ハウジンハ伯爵の話し方からして、国からある程度の事情を聞いているのだろう。それならより詳しい話を聞くことができるだろうし、とてもありがたい。
「ありがとうございます。我々も心強い協力者を得られて、大変感謝しています」
事情を察したアーダンが代表してお礼を言った。すでにテーブルの上にはお茶が用意されていた。ミースさんも呼んで俺たちが知っていることを話した。
「まさかそんなことが……」
「あなた……」
サンチョ夫妻がお互いに抱き合って震えている。ハウジンハ伯爵も難しい顔をしていた。サンチョさんによると、まだコリブリの街では何か起こったような形跡はなかったそうである。
「国王陛下から聞いたときには、風の精霊が動き出すまでにはまだ当分時間がかかるだろうと思っていたが、そうとも限らないということか。これは早急にこちらも準備をしておかないといけないぞ」
「さすがに先にこちらへ風の精霊が向かってくるとは思いませんが、ベランジェ王国がどうなるかは分かりません。最悪、一部の難民がこちらへ押し寄せるかも知れません」
そう言うと、ハウジンハ伯爵の顔色がますます悪くなった。だが、最悪を想定しておくべきだろう。ベランジェ王国と一緒に共倒れなんて嫌だからね。

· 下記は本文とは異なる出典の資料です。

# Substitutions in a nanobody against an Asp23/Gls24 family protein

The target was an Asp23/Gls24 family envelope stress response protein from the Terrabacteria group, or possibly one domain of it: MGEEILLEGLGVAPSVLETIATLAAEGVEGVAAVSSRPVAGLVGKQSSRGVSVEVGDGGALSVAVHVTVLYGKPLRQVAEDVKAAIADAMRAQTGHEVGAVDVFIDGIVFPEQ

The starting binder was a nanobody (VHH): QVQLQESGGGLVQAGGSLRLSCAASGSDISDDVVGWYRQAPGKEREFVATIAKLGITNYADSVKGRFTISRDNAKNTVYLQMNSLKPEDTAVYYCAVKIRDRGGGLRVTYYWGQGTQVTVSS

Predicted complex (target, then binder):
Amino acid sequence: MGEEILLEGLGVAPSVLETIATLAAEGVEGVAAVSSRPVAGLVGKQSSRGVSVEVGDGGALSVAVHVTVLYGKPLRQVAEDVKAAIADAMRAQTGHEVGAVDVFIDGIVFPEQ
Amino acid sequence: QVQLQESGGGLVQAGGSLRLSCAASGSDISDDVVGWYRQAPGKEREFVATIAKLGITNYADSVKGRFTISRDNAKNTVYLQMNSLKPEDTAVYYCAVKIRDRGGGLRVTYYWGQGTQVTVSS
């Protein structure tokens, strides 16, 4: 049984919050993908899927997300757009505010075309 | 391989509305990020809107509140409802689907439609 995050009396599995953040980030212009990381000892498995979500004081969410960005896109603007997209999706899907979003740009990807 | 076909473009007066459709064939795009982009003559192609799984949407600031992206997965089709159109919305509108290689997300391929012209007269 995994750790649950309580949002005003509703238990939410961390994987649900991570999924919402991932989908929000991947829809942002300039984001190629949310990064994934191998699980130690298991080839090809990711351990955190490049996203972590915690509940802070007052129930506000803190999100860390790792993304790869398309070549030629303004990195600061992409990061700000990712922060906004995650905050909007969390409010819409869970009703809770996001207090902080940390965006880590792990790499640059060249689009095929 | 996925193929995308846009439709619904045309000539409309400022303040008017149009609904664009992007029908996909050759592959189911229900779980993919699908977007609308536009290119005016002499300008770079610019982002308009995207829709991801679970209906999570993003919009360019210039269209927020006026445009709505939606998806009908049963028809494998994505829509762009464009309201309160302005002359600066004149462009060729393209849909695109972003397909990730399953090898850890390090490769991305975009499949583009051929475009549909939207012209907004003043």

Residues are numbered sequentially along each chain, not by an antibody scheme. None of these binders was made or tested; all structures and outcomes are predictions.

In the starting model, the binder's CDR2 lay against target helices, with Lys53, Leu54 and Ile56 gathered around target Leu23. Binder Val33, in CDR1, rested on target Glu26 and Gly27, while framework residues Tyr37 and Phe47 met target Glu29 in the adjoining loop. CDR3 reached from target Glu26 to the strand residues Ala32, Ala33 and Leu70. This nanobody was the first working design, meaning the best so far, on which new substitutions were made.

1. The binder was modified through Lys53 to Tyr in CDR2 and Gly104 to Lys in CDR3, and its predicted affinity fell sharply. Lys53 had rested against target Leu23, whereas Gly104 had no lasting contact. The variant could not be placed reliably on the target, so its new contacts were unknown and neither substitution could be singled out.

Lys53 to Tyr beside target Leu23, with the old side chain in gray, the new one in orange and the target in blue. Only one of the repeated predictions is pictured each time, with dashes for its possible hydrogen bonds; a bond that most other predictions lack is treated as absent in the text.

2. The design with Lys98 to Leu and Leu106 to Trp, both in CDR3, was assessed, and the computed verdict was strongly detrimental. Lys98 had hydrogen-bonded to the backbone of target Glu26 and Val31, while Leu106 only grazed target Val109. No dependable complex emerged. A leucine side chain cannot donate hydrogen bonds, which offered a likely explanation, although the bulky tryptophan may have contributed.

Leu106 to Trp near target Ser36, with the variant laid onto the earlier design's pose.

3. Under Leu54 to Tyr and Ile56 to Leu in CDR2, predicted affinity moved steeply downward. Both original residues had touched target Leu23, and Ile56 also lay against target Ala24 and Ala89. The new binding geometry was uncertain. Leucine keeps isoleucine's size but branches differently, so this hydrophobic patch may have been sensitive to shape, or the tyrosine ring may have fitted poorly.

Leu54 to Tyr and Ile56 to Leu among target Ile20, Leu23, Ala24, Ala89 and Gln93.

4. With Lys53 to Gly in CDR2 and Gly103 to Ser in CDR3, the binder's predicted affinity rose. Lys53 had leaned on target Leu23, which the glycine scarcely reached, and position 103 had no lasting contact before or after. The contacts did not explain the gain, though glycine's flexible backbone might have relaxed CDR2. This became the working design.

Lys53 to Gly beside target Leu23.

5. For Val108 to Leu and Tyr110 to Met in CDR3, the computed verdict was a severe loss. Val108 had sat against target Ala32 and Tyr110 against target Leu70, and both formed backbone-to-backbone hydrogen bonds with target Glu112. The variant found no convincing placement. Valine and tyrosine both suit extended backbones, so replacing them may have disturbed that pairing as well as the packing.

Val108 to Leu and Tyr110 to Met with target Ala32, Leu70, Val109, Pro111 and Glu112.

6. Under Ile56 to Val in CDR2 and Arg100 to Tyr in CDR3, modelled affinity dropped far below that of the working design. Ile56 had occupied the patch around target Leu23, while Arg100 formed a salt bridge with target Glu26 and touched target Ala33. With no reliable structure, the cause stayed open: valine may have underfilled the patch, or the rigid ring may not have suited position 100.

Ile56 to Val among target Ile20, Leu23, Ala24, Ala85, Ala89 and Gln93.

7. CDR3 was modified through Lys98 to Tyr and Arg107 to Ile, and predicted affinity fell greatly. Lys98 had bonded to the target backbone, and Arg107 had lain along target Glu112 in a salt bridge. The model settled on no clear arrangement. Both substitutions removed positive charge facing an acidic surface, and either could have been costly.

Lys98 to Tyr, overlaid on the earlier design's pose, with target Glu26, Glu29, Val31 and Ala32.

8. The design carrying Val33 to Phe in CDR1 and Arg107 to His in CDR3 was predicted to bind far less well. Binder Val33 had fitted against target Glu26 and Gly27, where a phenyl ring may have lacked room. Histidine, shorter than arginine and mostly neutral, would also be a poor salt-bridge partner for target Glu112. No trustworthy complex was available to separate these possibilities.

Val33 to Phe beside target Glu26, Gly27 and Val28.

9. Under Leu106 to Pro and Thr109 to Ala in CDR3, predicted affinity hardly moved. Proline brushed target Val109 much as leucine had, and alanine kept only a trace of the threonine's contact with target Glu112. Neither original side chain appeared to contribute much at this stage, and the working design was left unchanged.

「……国境の警備も強化しなければならないか。あとは難民を受け入れるための準備か。君たちの話が聞けて良かった。これがもし、備えもなく突発的に起こっていたら、フォーチュン王国は恐慌状態に陥るところだったぞ」
ハウジンハ伯爵の顔には力がある。今なら手の打ちようがあると言うことなのだろう。さすがだな。嫉妬されて呪いをかけられるだけはある。ペトラ夫人、元気にしているかな?

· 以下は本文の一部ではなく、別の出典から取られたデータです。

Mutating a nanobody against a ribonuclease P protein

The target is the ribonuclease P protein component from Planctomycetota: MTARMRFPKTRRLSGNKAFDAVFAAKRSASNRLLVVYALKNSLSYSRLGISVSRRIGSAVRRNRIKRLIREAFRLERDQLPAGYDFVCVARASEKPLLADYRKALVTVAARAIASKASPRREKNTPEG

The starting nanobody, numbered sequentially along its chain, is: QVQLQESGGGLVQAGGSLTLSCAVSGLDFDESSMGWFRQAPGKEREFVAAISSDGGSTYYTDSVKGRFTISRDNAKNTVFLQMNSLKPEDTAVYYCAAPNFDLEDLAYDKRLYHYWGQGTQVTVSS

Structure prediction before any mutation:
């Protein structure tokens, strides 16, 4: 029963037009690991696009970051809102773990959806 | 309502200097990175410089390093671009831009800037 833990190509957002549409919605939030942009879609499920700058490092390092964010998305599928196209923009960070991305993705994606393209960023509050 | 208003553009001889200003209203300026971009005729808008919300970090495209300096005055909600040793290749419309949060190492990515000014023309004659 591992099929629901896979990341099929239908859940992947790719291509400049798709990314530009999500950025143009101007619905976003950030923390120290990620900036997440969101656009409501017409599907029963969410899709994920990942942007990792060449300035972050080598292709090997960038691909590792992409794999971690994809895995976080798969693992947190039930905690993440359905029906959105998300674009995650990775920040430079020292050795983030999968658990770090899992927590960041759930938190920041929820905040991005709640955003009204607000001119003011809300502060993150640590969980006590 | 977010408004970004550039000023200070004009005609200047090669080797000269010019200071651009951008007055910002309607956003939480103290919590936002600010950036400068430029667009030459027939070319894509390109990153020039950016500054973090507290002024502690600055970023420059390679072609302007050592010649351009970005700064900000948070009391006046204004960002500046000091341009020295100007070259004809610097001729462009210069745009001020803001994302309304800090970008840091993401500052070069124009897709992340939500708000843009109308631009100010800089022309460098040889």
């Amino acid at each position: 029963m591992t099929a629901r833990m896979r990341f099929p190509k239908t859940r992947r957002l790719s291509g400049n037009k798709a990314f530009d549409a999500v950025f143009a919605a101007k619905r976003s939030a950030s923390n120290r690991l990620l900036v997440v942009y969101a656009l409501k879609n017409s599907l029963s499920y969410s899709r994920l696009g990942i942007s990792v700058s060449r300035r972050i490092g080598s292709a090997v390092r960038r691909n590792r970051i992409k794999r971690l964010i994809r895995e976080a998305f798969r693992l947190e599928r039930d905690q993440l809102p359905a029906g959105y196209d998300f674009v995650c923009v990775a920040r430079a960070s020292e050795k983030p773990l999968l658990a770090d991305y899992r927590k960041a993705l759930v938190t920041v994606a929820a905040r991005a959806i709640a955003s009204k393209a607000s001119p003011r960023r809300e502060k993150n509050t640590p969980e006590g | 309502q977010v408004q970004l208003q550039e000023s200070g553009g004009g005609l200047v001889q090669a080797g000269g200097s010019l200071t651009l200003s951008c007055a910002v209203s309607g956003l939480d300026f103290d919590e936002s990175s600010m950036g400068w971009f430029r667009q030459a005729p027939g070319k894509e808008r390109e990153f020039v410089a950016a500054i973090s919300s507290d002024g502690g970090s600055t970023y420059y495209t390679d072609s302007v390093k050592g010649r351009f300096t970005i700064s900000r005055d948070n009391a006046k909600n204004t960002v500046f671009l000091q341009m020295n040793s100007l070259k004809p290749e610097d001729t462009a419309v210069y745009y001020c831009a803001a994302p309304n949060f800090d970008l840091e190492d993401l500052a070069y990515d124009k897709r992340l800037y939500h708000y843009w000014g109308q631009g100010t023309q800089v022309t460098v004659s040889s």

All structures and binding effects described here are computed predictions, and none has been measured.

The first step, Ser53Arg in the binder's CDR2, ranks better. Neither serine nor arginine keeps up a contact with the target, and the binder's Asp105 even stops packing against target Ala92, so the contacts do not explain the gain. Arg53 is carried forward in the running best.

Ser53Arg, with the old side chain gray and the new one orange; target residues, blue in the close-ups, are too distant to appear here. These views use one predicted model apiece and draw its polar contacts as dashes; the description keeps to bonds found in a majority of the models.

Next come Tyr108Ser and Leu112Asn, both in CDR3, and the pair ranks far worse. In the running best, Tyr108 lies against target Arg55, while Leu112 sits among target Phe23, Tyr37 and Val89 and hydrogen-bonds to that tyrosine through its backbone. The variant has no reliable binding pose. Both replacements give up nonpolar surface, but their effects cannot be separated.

「サンチョにも手伝ってもらわなければならん。もちろん金は出すぞ。国も嫌とは言うまい。フォーチュン王国の危機なのだからな」
「もちろんですとも。できる限りの手助けをさせていただきますよ」
風の精霊が本格的に暴れ出しても多少の時間はあるだろう。まずはベランジェ王国を蹂躙することから始まるだろうからね。その頃にはフォーチュン王国にも何かしらの連絡が届いているはずである。

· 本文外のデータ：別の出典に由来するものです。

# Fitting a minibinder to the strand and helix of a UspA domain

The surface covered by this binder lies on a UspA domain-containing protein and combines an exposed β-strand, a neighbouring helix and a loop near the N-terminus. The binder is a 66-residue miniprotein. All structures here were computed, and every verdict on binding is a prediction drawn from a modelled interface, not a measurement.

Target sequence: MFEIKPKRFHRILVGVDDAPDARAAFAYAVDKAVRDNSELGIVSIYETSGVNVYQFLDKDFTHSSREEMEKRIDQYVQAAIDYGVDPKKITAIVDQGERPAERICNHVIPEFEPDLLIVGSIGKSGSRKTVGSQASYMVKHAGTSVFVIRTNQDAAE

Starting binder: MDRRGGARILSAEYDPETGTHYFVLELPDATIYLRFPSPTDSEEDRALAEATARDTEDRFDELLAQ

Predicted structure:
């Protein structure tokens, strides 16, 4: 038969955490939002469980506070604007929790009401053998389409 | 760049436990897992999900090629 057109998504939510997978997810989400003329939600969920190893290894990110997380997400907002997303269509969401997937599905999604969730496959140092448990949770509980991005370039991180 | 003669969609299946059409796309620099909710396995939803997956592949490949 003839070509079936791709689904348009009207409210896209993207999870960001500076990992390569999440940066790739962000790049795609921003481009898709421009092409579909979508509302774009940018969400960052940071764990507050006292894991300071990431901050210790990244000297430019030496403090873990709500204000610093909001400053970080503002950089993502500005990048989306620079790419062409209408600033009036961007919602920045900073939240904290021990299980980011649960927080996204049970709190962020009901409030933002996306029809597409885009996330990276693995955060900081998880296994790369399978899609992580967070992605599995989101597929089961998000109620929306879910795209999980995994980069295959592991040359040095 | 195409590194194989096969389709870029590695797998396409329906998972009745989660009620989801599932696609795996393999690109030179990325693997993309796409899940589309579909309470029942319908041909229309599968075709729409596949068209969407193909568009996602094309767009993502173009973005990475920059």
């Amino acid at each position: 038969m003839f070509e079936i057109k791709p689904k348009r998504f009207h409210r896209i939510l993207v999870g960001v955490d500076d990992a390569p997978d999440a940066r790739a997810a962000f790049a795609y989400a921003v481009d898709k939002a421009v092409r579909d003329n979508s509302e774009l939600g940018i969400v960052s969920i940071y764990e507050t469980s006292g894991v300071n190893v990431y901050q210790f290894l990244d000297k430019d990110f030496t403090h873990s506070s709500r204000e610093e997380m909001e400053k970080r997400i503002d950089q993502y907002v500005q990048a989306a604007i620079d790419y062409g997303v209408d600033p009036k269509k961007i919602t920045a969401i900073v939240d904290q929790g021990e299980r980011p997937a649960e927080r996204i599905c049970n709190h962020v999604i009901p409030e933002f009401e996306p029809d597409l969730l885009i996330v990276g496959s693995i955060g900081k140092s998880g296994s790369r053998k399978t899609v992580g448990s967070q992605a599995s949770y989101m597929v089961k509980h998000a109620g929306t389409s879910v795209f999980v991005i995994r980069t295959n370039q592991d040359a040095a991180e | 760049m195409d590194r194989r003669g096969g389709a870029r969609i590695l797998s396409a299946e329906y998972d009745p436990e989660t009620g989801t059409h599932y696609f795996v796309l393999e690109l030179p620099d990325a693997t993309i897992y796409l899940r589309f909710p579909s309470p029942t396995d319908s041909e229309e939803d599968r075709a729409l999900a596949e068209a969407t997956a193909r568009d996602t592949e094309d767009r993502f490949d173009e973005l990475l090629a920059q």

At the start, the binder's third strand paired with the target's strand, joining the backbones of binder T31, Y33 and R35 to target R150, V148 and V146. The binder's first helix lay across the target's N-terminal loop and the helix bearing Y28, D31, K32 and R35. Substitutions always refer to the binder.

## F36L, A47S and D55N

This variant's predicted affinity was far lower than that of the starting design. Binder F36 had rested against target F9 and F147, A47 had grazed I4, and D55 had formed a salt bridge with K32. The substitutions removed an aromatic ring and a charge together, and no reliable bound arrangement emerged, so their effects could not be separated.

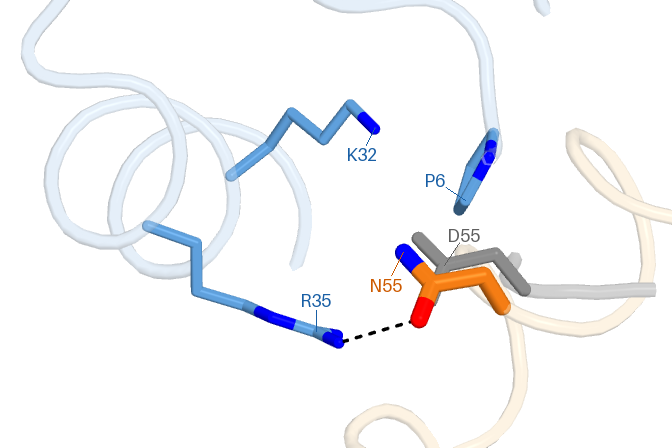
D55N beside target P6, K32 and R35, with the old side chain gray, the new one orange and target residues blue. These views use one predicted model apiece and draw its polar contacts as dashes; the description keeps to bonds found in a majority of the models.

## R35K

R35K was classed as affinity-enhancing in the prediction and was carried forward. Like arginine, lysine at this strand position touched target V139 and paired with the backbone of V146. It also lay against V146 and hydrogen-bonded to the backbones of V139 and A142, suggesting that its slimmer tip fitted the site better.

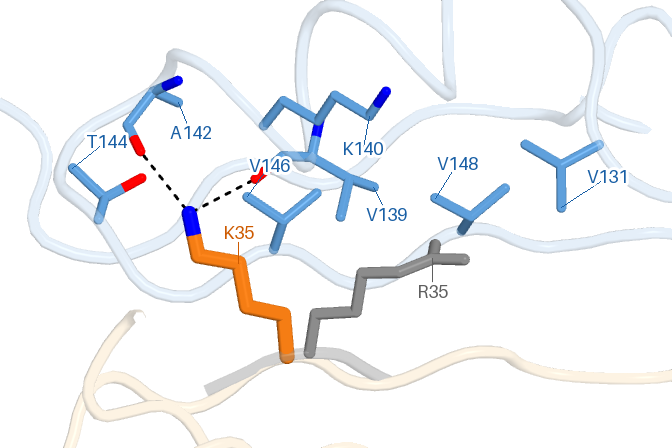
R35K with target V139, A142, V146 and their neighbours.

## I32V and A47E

俺たちが本格的に動き出すのはそれからになるだろう。それまでの準備はハウジンハ伯爵とサンチョさんに頑張ってもらうしかない。そう思っていたのだが。
「残す問題は、ベランジェ王国がどう動くかだな」
「どういうことですか?」
思わず顔を見合わせた。まさか風の精霊が本格的に動き出しても、こちら側には連絡がない、そんなことがあると思っているのだろうか。その疑惑が顔に出ていたらしい。
「フォーチュン王国とベランジェ王国はお互いにライバル視しているのだよ。こちら側が精霊の情報を積極的に公開したので今のところは中立関係を保っているが、今後はどうなるか分からない」
そう言って頭を振った。今のところ、ベランジェ王国との衝突までには至っていないが、そうなる危機が何度もあったのかも知れない。
もしそうならば、自国の隙を見せないようにするために情報を隠す可能性があるのか。
緊急事態にそのような愚かなことをするとは思えないが、どうやら国やハウジンハ伯爵はその可能性があると思っているようだ。信用ないな、ベランジェ王国。俺も同じ意見だけどね。
「それならば、ベランジェ王国で情報を集めている人たちがどれだけ早くこちら側に伝えてくれるかに期待するしかないですね。ハウジンハ伯爵からも人を派遣しているのでしょう?」
「まあな。これはもう少し人員を増やした方が良いかも知れないな」
ハウジンハ伯爵が大きなため息をついた。危険な任務だし、お金もかかる。自前の密偵なら自己負担になるだろう。貴族も大変だ。